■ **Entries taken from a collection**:

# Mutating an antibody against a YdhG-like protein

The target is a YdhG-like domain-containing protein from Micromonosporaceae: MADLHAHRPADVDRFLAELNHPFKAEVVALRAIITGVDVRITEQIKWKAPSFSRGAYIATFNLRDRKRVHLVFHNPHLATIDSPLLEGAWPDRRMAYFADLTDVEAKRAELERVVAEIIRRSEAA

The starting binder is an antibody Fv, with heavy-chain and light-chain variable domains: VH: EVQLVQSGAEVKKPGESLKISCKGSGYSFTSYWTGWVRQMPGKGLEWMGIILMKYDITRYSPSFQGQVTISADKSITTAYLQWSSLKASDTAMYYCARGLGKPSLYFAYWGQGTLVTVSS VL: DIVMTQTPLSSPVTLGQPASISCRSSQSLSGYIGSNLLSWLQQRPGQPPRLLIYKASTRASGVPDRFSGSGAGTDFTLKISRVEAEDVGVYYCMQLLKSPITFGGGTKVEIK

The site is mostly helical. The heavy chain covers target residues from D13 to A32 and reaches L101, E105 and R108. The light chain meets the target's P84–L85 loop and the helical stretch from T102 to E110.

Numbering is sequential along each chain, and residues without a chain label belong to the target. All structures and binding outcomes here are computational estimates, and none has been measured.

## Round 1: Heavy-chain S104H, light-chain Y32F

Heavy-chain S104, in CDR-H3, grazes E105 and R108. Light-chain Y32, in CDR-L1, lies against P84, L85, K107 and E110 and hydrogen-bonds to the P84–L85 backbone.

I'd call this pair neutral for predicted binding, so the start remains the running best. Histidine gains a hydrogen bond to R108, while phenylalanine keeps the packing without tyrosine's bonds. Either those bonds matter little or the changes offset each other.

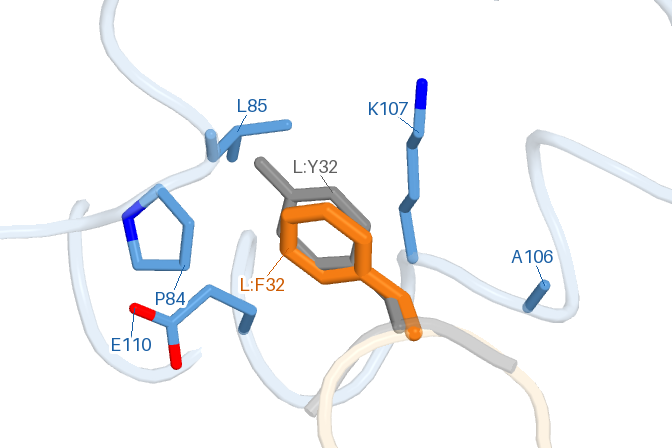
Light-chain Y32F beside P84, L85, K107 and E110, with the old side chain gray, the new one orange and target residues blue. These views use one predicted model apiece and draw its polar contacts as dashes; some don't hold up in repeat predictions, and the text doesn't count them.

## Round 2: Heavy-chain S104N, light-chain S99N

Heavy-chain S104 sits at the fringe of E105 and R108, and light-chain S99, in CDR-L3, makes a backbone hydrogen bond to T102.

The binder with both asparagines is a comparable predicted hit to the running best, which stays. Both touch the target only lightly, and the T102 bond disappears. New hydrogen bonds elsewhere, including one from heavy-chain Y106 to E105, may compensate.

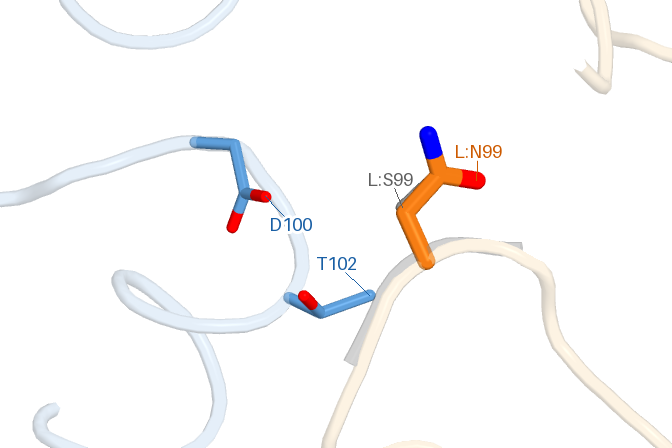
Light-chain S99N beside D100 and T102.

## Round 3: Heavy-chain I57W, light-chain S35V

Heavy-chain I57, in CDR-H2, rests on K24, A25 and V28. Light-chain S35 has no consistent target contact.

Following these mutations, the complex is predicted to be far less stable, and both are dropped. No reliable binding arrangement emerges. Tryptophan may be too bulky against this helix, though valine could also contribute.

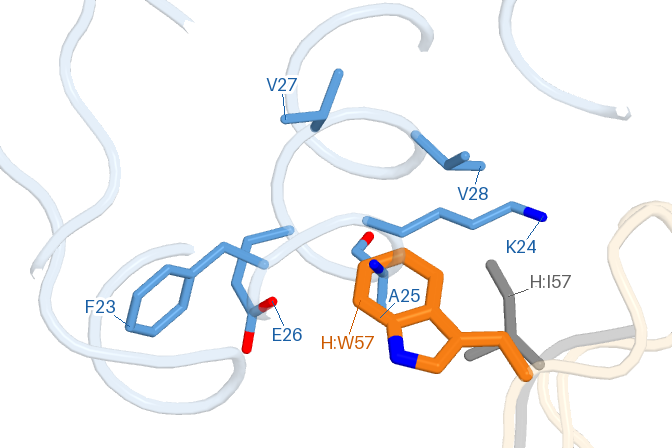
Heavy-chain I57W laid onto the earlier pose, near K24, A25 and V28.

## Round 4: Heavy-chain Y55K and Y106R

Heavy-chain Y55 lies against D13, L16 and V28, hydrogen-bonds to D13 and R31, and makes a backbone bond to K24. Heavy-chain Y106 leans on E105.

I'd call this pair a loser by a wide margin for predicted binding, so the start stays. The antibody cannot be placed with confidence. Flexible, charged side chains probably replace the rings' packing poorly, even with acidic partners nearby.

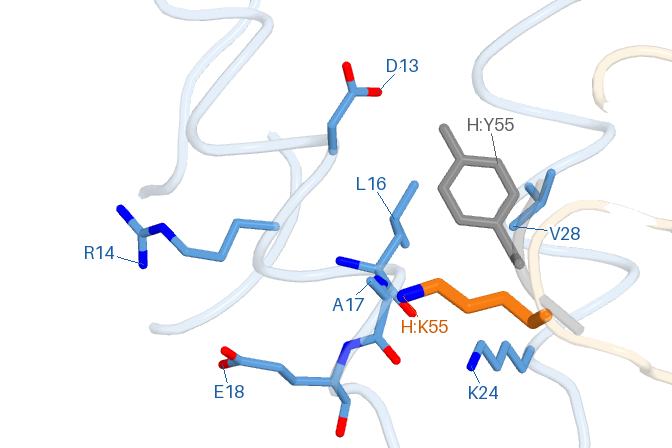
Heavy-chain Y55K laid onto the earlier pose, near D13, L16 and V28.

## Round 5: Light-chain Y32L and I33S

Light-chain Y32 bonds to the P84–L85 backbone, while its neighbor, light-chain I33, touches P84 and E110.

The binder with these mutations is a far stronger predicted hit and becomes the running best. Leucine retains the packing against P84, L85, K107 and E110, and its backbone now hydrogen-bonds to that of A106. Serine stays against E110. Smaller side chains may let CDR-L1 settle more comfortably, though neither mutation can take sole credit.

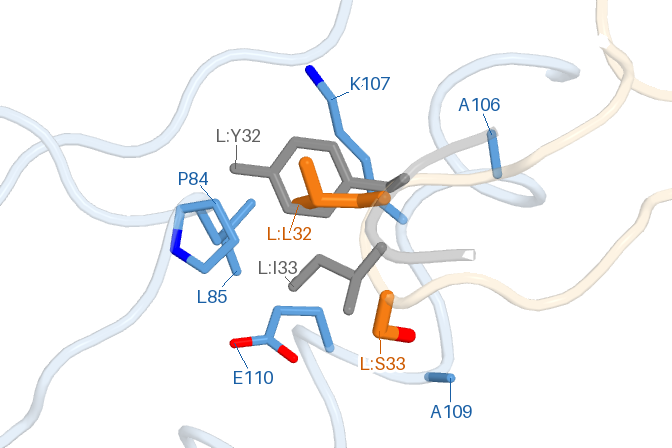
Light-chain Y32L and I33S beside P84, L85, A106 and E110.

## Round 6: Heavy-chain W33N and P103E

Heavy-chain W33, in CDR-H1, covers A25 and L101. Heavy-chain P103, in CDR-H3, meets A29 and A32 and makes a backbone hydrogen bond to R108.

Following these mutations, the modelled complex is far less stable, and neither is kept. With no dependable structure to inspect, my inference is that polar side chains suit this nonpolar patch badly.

--

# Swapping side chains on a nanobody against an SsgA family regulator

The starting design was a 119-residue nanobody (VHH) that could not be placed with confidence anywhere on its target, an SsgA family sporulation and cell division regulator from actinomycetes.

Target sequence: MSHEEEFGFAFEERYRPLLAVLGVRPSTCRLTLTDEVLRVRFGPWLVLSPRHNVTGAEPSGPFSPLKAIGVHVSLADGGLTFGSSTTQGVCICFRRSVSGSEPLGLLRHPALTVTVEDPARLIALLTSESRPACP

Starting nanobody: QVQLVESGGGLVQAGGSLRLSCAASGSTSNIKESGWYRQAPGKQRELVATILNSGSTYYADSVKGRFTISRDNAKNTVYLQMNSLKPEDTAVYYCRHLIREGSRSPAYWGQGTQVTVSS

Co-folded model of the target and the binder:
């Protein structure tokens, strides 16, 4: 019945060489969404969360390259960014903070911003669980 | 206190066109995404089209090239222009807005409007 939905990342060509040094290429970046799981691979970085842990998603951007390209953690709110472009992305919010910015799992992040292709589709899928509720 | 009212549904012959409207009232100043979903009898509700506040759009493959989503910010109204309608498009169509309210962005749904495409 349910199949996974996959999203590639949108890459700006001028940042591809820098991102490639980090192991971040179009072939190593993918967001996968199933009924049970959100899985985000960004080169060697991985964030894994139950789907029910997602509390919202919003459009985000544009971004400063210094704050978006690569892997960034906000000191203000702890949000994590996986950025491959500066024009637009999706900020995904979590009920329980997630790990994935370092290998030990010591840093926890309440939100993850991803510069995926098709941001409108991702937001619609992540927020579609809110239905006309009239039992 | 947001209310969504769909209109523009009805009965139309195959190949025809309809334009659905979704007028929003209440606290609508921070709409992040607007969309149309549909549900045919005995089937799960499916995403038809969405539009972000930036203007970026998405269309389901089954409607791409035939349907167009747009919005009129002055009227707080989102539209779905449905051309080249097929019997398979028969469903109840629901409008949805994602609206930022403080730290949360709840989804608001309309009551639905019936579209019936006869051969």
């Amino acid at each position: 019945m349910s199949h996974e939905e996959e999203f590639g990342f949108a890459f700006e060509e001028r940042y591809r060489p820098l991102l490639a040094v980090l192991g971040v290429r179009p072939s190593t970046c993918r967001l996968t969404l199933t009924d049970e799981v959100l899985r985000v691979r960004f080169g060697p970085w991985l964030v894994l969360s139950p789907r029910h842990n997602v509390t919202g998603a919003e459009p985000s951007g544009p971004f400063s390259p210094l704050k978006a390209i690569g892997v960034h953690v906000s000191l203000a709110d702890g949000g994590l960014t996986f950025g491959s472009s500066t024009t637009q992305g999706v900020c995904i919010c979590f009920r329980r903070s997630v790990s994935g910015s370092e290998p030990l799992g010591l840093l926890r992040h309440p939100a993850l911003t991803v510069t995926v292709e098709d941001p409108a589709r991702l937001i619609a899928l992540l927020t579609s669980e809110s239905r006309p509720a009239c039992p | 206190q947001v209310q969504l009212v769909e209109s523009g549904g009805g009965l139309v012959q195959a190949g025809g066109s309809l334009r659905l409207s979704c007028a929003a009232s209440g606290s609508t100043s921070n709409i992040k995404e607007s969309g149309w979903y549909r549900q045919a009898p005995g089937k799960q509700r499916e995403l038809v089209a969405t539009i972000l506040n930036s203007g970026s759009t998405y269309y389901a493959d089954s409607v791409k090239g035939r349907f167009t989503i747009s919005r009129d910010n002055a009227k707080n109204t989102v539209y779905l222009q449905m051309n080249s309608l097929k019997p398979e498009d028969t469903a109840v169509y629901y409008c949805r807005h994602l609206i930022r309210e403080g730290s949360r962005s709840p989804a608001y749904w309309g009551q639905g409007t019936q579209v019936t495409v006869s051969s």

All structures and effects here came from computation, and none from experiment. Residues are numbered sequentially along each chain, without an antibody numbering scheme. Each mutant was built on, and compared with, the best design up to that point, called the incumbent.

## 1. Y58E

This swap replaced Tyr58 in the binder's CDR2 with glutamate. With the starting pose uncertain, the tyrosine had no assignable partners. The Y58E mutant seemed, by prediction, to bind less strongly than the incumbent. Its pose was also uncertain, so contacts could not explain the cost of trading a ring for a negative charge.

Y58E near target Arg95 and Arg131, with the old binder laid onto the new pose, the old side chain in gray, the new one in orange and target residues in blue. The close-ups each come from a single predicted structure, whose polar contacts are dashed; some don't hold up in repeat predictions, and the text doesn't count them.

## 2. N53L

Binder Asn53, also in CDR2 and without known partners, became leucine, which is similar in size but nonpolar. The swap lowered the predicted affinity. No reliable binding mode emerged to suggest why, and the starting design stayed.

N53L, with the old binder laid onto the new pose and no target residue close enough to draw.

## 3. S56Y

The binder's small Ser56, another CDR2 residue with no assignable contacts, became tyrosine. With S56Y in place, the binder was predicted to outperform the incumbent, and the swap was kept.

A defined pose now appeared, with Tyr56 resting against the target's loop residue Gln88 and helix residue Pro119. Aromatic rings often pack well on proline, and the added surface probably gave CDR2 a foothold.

* * *

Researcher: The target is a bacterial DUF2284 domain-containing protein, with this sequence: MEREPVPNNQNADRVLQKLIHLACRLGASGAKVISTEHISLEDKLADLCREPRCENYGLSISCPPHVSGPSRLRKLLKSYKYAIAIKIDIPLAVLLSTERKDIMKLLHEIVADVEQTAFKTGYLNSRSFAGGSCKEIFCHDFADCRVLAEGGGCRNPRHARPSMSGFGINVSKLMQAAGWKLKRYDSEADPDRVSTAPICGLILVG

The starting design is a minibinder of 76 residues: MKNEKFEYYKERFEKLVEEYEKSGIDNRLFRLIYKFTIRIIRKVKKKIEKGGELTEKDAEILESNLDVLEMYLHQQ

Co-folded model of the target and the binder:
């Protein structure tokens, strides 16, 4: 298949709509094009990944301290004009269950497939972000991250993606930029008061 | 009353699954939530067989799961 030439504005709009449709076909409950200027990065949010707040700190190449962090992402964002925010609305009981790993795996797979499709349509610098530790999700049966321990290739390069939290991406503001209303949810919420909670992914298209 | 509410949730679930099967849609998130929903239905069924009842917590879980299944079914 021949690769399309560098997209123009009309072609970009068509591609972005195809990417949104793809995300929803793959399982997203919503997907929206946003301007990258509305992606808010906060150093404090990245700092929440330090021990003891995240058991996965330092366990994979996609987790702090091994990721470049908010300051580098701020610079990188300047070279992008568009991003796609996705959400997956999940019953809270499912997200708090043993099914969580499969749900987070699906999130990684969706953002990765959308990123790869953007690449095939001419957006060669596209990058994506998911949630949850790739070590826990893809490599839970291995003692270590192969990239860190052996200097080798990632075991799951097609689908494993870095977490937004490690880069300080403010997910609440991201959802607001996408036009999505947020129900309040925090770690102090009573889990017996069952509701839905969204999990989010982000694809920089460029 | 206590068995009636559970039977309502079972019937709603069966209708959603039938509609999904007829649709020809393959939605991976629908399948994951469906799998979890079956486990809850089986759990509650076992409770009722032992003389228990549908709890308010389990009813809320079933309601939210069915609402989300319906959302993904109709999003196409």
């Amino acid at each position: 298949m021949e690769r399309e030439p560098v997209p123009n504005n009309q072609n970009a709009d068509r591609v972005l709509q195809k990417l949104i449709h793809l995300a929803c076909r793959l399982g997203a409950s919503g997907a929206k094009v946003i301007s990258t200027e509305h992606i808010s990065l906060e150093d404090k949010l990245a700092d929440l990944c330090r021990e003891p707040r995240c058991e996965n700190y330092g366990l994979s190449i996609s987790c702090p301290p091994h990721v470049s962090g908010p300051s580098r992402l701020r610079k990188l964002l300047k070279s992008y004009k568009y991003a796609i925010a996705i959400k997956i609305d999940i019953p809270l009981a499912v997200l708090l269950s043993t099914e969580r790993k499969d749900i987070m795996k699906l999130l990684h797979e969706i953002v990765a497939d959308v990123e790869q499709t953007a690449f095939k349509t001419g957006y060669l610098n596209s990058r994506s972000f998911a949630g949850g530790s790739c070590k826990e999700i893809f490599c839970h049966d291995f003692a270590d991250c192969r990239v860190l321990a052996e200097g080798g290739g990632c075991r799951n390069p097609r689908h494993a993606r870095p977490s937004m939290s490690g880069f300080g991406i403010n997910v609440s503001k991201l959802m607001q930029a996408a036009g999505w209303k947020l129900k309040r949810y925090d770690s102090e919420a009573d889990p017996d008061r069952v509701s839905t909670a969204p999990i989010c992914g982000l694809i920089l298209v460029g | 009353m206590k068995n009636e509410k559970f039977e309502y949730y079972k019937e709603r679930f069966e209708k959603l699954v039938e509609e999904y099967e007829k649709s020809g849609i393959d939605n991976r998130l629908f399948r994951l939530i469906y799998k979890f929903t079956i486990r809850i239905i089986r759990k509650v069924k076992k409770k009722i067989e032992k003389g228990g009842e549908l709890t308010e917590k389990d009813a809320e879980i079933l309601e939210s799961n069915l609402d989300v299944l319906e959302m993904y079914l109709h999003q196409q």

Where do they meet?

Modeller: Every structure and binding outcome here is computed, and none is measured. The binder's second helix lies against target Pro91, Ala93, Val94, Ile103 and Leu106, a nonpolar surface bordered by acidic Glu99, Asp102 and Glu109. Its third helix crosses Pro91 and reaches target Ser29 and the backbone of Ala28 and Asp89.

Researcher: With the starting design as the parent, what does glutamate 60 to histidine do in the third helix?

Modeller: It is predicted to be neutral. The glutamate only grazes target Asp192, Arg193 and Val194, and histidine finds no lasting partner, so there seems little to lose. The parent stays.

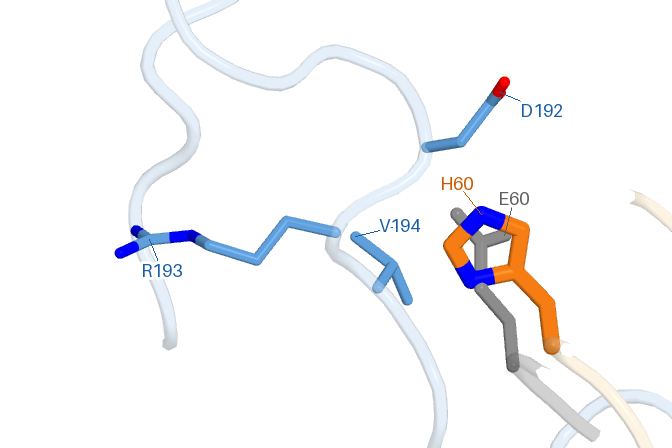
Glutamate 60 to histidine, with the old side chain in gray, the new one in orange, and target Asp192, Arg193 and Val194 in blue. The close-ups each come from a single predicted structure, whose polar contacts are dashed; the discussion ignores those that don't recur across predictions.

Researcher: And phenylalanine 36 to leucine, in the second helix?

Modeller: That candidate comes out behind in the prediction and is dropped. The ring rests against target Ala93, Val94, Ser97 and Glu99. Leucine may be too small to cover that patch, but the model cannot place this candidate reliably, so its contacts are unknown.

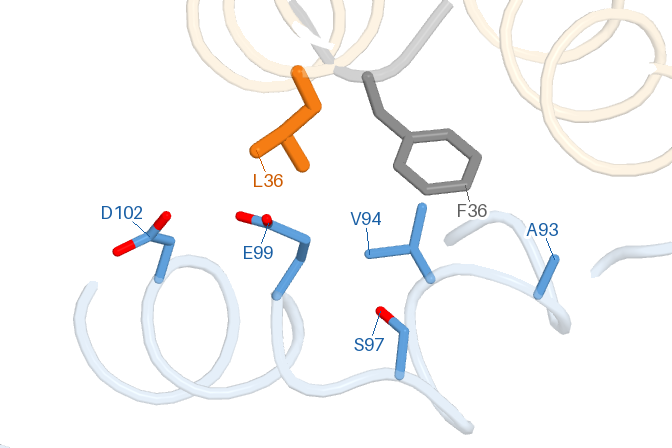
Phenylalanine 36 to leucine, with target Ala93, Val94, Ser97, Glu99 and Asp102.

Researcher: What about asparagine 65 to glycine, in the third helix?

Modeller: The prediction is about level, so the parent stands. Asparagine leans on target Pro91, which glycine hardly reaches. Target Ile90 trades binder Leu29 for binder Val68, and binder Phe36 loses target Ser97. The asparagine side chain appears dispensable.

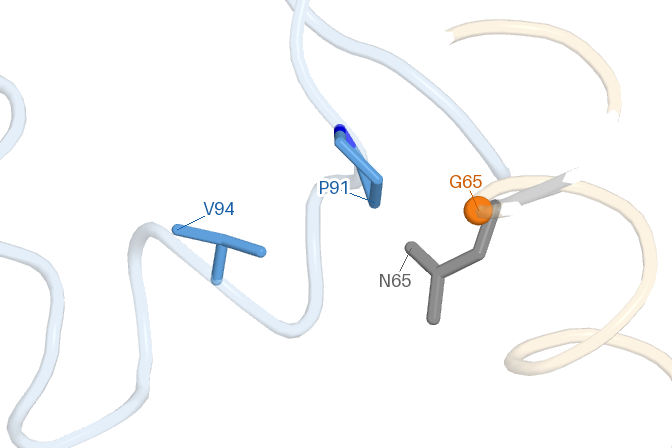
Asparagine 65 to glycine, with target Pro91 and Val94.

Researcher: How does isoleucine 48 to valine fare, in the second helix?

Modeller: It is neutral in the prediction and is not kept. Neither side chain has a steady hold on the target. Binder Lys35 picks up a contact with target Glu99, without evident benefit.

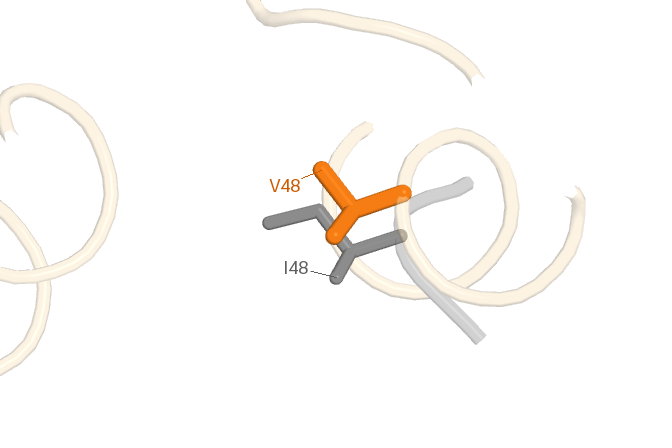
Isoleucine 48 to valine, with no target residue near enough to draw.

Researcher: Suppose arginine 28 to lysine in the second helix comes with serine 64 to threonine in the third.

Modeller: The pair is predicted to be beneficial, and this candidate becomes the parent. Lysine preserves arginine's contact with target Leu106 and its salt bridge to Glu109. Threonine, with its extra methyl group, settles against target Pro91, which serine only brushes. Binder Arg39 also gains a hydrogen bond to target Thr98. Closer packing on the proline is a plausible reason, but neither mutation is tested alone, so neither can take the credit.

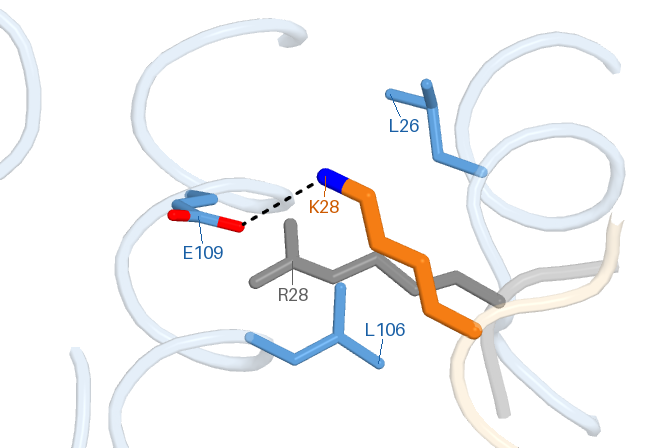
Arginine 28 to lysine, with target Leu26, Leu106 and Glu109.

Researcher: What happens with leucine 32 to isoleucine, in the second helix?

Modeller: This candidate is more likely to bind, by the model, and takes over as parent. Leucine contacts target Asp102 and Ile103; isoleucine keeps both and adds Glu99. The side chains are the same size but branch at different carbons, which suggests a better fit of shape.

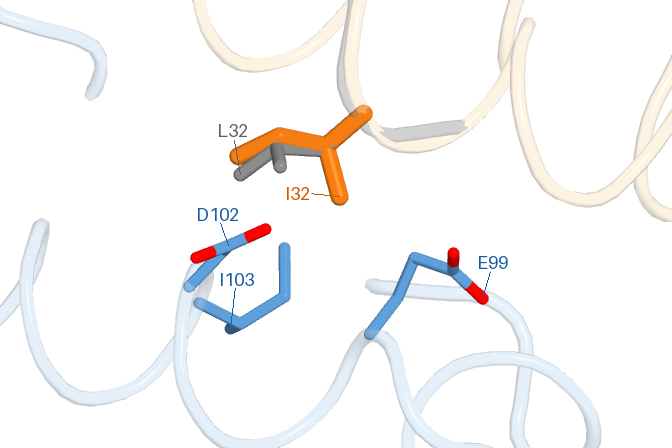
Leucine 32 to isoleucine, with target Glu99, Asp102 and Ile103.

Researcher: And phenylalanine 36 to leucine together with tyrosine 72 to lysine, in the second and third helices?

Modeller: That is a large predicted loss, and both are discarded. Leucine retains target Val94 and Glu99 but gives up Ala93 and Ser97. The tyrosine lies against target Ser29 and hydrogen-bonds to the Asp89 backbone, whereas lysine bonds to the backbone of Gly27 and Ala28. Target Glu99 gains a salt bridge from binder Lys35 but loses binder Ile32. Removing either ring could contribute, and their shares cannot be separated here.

■ **WHAT YOU NEED TO DO**: All lines in the data above from the one with "Leucine 32 to isoleucine, with" through the one with "Researcher: And phenylalanine 36 to leucine together" must be repeated exactly, and no others.

■ **RESULT OF THIS EXERCISE**:
Leucine 32 to isoleucine, with target Glu99, Asp102 and Ile103.

Researcher: And phenylalanine 36 to leucine together with tyrosine 72 to lysine, in the second and third helices?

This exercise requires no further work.